Anders sehen dies die Beschäftigten an den berufliche Schulen: Hier herrscht eine durchweg starke Ablehnung vor. Diese wird begründet mit
• dem Risiko, dass wichtige finanzielle Ressourcen verloren gehen,
• der mangelnden Attraktivität des Vorhabens, da bereits beliebte Angebote vorhanden sind,
• dem Risiko, dass sich eine ungünstige Konkurrenzsituation entwickelt,
• dem Risiko, dass das Berufskolleg an Schülerzahlen verliert,
• dem Risiko, dass die Vielfalt der Profile der beruflichen Schulen verloren gehen könnte.

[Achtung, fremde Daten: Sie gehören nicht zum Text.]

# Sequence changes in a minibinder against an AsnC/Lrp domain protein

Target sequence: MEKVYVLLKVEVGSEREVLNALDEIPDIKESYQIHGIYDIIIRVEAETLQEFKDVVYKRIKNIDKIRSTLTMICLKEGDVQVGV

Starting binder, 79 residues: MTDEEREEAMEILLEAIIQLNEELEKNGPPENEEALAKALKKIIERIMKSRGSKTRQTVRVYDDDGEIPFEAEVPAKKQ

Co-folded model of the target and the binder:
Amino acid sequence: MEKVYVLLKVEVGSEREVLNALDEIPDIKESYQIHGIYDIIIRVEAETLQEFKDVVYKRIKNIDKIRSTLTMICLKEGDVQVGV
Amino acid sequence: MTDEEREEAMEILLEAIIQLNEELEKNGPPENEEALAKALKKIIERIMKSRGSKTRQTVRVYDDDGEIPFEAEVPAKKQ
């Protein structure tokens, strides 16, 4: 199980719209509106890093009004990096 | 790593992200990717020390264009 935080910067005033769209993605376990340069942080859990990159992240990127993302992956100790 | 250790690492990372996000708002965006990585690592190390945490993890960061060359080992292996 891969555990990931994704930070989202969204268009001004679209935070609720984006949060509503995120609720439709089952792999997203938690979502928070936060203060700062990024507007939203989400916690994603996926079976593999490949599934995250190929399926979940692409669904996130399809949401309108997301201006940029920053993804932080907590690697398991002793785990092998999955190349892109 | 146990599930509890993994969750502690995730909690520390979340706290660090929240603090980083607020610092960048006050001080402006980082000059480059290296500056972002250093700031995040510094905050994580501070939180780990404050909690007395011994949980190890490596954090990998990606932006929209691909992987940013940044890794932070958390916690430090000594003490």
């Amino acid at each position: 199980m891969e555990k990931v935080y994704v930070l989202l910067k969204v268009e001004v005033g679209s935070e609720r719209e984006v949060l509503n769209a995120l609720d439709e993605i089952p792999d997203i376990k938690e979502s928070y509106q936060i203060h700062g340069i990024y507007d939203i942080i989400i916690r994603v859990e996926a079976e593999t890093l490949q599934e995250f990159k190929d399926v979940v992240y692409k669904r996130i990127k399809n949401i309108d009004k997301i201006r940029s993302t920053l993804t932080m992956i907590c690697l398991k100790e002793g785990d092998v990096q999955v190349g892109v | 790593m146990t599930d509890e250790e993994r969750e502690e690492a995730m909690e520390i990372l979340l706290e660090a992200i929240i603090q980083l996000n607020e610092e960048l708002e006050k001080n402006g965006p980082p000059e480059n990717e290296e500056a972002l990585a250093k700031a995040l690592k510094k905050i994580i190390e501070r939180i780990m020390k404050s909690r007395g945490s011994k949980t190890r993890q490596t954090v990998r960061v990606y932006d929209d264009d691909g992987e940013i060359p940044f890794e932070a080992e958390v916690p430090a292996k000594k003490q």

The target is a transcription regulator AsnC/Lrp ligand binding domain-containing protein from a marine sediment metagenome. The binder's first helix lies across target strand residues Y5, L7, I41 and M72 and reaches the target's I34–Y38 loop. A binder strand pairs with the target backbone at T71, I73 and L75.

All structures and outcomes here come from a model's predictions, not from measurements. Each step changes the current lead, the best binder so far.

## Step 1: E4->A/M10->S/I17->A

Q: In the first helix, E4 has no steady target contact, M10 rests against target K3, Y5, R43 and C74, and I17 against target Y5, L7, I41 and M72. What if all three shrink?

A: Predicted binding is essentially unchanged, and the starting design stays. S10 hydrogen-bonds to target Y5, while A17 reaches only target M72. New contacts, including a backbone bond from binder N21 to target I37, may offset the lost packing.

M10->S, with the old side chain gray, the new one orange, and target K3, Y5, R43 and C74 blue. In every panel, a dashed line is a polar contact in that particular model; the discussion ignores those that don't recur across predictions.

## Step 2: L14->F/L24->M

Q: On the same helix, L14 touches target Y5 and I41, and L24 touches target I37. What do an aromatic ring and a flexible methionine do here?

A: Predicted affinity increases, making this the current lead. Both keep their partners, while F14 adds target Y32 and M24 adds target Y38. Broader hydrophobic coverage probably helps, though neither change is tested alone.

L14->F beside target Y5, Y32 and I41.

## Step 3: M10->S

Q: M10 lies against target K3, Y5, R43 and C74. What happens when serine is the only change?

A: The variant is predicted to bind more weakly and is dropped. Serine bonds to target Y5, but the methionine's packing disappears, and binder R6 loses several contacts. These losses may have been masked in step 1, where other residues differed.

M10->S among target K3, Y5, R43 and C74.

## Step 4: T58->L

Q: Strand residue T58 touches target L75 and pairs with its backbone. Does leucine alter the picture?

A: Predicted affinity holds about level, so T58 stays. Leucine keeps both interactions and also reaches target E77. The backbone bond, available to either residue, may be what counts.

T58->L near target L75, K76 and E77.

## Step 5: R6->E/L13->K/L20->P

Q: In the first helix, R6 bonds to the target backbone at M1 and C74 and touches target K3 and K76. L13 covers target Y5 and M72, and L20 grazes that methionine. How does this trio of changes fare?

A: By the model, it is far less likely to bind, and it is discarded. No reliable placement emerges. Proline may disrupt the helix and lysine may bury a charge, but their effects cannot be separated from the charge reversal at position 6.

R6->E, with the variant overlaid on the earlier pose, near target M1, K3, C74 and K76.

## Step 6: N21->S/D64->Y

Wenig überraschend zeigt sich eine ganz andere Bewertung bei den Lehrer/innen der Gemeinschaftsschulen. Sie werten die Oberstufe an ihrer Schulart als wesentliches Element der Vervollständigung des Gemeinschaftsschul-Konzeptes und als gute Grundlage für Kooperationen mit der Sekundarstufe II der allgemeinbildenden Gymnasien. Bedeutend ist das Argument, dass die Sekundarstufe I dadurch deutlich aufgewertet würde und die Anreize für weitere Kinder mit gymnasialer Grundschulempfehlung, an eine Gemeinschaftsschule zu gehen, verstärkt werden. Eine pädagogische Argumentation geht dahin, dass eine GMS-Oberstufe eine Stärkung inklusiver Bildungsangebote in Tübingen bedeutet.
Die Position der Eltern ist uneinheitlich. Sie nennen alle bisher genannten positiven und negativen Aspekte, die mit der Einrichtung einer Oberstufe an GMS verbunden sein könnten. Ähnlich plural zeigt sich die Auffassung der Schulverwaltungsbeschäftigten. Sie sehen die Entfaltungsmöglichkeiten und die Konsistenz des GMS-Konzepts mit Oberstufe ebenso wie die Probleme der Konkurrenz und kostspieliger Doppelstrukturen.
Klare Parameter fehlen
Auch wenn sich die Studie dezidiert mit der besonderen Tübinger Situation befasst, lassen sich doch einige Aspekte für künftige landesweite Prognosekriterien zur Einrichtung einer Oberstufe ableiten. Es braucht, analog zum bisherigen Verfahren der regionalen Schulentwicklung, klare Parameter zur Ermittlung der quantitativen Voraussetzungen, ergo: zur Prognose der potenziellen Schülerzahl. In diese Verfahren muss das regionale Schulangebot mit dem bisherigen Ein- und Auspendler-Verhalten ebenso einfließen wie die Bildungsaspiration und das Leistungsniveau der Schüler/innen.
In gleicher Weise sollte das Verfahren sehr stark auf den Austausch und den Interessenausgleich der Beteiligten setzen. Die Pro- und Contra-Argumente der Studie finden sich mit Sicherheit auch bei anderen Oberstufen-Diskussionen wieder. Sie können durch transparente und abwägende Verfahren nicht immer ausgeräumt werden. Gleichwohl erhöht sich so die Legitimation der Entscheidung. In Tübingen wurde hierzu mit einem Fachtag zur regionalen Schulentwicklung ein Anfang gemacht. Der Fachtag wurde von Stadt und Kreis gemeinsam veranstaltet und von der Schulverwaltung moderiert.
Die Gegensätzlichkeit der Sichtweisen macht auch deutlich: Man wird das Verfahren zur Einrichtung von Oberstufen an Gemeinschaftsschule nicht so gestalten können, dass allen gedient ist. Die Politik muss deutlich machen, wie sie diese Frage grundsätzlich beantworten will. Die Gestaltung der Oberstufe an Gemeinschaftsschulen entscheidet über die Wertigkeit der Schulart Gemeinschaftsschule neben dem Gymnasium in einem Zwei-Säulen-System.